Something that made me think the other day was about was a game of golf. I have been somewhat anxious and overwhelmed for awhile . I thought getting out would be good and since I have payed for a season of unlimited golf , I thought I needed to take advantage of it. The weather was actually decent. It has been like non-stop rain for awhile. I was really looking forward to playing since I haven't played in awhile. I showed up ready and looking forward towards playing until I got there. The woman that owns the golf course mentioned to me that It would be nice to have me play on a womens night where they have a league. The thought of playing with other women rattled the hell out of me. Where I wasn't anxious I became anxious. The thought of it made me sick. I made all kinds of excuses to get out of it. I even used the excuse I'm not any good. Well she dispelled that myth about being good when she showed me the score board. The thing is I'm a OK golfer and not awful. I'm awful when I get anxious and rattled though. The thing is I don't want to be around people at this time in my life. It isn't that I don't like people , it is I don't relate on a personal level or want to explain anything to them and my mood prevents me from being around them at this moment. Another thing is I stopped playing competively because it totally ruined a nice game and I was so uptight.

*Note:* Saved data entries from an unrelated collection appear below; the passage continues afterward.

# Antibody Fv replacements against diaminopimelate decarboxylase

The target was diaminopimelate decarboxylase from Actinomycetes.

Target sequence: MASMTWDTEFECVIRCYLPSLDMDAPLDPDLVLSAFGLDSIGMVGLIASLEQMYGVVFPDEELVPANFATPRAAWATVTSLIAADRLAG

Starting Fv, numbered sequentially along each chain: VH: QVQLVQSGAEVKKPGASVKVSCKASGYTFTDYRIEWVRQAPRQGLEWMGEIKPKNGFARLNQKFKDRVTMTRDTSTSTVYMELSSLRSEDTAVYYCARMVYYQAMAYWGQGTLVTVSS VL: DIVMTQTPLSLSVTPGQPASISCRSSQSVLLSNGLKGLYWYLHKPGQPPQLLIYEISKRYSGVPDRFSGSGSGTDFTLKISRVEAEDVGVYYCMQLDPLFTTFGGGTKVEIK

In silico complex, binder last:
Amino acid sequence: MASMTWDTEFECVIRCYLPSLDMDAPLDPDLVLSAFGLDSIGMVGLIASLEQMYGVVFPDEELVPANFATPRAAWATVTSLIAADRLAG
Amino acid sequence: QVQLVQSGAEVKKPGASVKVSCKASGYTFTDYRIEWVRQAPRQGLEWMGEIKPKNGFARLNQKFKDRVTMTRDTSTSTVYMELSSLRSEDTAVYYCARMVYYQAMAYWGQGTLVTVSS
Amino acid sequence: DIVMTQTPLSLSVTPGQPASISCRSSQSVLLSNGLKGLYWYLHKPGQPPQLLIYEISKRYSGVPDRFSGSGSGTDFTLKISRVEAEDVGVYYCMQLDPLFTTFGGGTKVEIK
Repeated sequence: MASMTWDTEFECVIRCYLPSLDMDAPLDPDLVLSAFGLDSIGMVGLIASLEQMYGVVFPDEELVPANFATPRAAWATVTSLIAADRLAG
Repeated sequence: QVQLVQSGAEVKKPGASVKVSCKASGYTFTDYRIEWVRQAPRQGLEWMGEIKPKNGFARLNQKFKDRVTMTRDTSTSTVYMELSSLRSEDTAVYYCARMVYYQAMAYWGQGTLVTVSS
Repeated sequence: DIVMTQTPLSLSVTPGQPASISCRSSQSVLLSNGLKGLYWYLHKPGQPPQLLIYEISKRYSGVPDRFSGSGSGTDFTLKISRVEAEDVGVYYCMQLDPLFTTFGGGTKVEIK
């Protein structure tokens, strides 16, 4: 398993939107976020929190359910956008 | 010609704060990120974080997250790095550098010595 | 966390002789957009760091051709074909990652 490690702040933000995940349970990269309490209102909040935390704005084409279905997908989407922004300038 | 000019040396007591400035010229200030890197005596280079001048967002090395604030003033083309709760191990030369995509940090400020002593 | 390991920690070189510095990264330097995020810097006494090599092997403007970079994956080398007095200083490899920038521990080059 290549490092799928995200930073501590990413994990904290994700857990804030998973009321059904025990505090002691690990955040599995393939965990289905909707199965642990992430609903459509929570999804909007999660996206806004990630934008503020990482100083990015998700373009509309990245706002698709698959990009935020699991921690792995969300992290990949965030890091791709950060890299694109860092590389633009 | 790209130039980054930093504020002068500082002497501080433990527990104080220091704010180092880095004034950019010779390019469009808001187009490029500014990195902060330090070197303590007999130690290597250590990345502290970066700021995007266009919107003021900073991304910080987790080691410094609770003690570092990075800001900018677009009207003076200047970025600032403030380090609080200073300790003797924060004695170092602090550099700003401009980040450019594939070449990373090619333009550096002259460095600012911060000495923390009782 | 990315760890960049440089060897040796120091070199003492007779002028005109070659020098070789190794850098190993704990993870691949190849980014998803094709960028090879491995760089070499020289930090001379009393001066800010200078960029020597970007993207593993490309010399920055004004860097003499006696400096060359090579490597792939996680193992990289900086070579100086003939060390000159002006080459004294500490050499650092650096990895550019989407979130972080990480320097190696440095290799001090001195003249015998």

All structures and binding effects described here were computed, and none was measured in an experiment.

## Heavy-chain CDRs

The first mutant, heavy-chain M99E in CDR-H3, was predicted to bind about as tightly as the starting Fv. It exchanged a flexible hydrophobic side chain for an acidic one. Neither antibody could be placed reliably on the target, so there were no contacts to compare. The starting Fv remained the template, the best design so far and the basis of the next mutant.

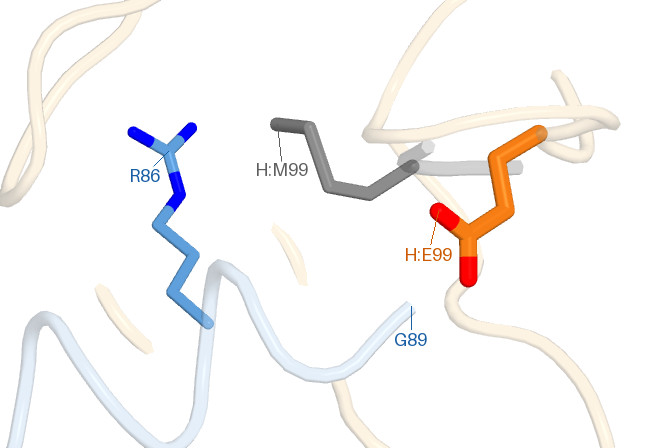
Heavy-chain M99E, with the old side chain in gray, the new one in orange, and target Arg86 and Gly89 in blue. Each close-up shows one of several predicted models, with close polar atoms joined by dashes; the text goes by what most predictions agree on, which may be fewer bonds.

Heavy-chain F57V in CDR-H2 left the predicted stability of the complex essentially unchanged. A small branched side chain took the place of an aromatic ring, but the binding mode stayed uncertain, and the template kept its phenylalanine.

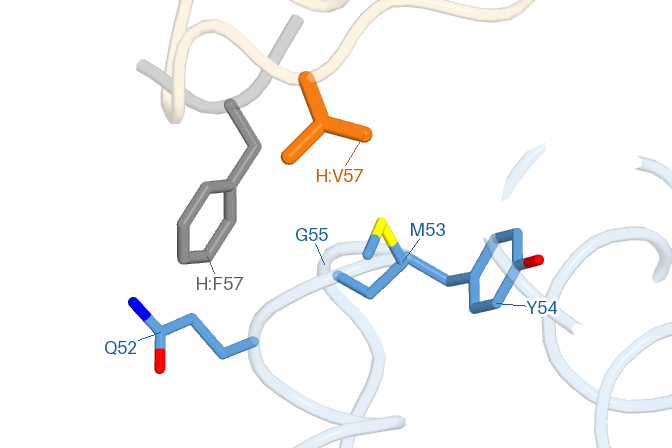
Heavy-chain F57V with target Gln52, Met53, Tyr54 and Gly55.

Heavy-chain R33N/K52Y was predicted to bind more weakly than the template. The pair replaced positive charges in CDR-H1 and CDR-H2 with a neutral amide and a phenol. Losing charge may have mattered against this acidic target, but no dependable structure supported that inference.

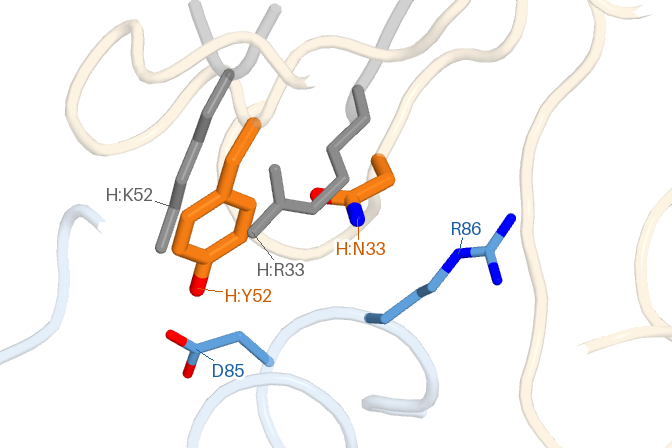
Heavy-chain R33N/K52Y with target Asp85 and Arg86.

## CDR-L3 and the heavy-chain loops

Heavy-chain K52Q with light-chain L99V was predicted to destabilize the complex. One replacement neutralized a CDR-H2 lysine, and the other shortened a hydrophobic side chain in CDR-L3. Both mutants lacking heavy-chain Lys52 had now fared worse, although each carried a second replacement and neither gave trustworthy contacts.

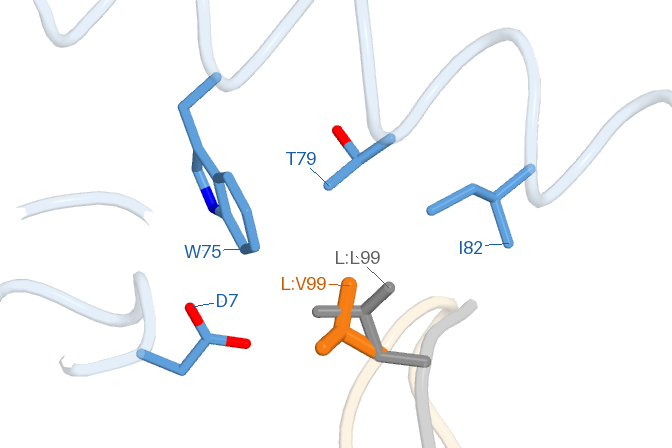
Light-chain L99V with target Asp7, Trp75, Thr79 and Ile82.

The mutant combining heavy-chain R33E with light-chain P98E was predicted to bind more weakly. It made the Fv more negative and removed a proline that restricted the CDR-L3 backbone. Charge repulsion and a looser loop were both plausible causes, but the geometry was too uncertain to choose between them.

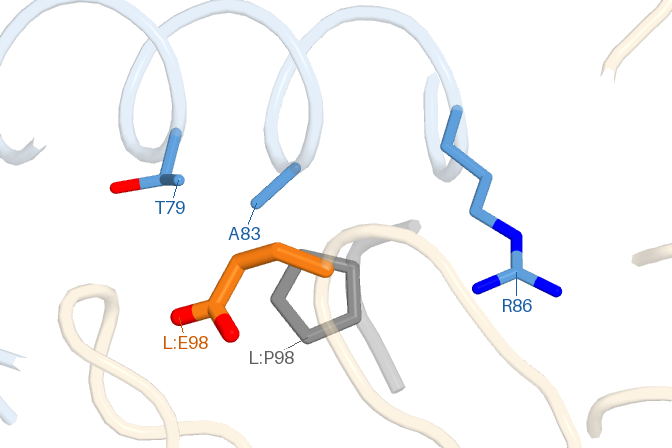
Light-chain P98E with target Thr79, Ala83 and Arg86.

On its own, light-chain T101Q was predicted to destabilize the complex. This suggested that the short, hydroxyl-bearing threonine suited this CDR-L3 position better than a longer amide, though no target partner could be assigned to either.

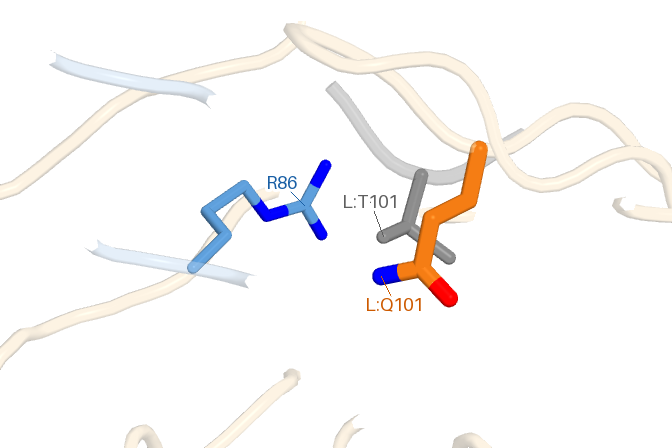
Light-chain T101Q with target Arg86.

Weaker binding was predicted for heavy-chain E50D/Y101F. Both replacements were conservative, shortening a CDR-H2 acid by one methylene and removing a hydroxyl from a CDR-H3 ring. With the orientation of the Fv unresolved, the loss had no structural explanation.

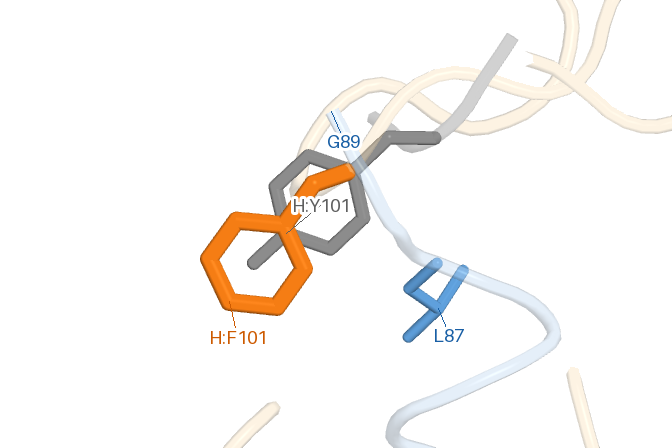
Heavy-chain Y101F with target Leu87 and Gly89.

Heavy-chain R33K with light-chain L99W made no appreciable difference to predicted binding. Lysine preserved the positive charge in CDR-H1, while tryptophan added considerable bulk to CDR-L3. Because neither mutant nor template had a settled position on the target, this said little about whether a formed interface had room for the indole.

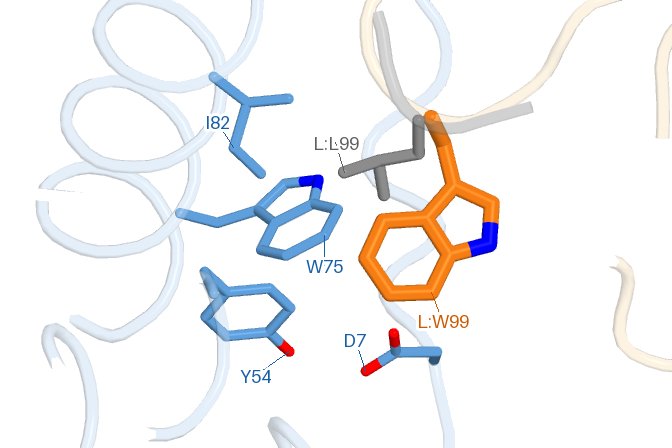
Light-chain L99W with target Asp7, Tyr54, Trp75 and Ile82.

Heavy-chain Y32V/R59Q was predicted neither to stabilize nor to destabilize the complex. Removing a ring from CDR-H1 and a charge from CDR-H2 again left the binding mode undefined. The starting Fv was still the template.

Anyways, I started to golf and I was so rattled about the possibility of playing with other women it really effected my game. I was all over the place and not hitting dead on. For me to play decent, I have to be relaxed and not over thinking like, I do in life. Golf for me is so easy when I'm just in the moment. Just like life is easier when I'm in the moment and living it and not thinking to much. Finally, after doing dismal for several holes, I remember thinking to hell with being so uptight, it isn't like I'm going to play on a league. I got into one of my sillier moments and picked up my club and acted like it was a sword and started sword fighting with J to break the tension. We laughed and some of the tension was broke. I started hitting the ball dead on where it was suppose to go. I didn't look at the obstacle in front of me but the bigger picture and blocked the mental obstacles of the course. I thought about life being like that to. When I see a big wall most of the time I look at the big wall and slam my face in it. Instead of looking over the wall and seeing the bigger picture.
What seemed like a terrible game of golf was good for me as I could get a lives lesson out of it. It was also nice to just get out also. It also felt impowering to get over the anxiety that set in also.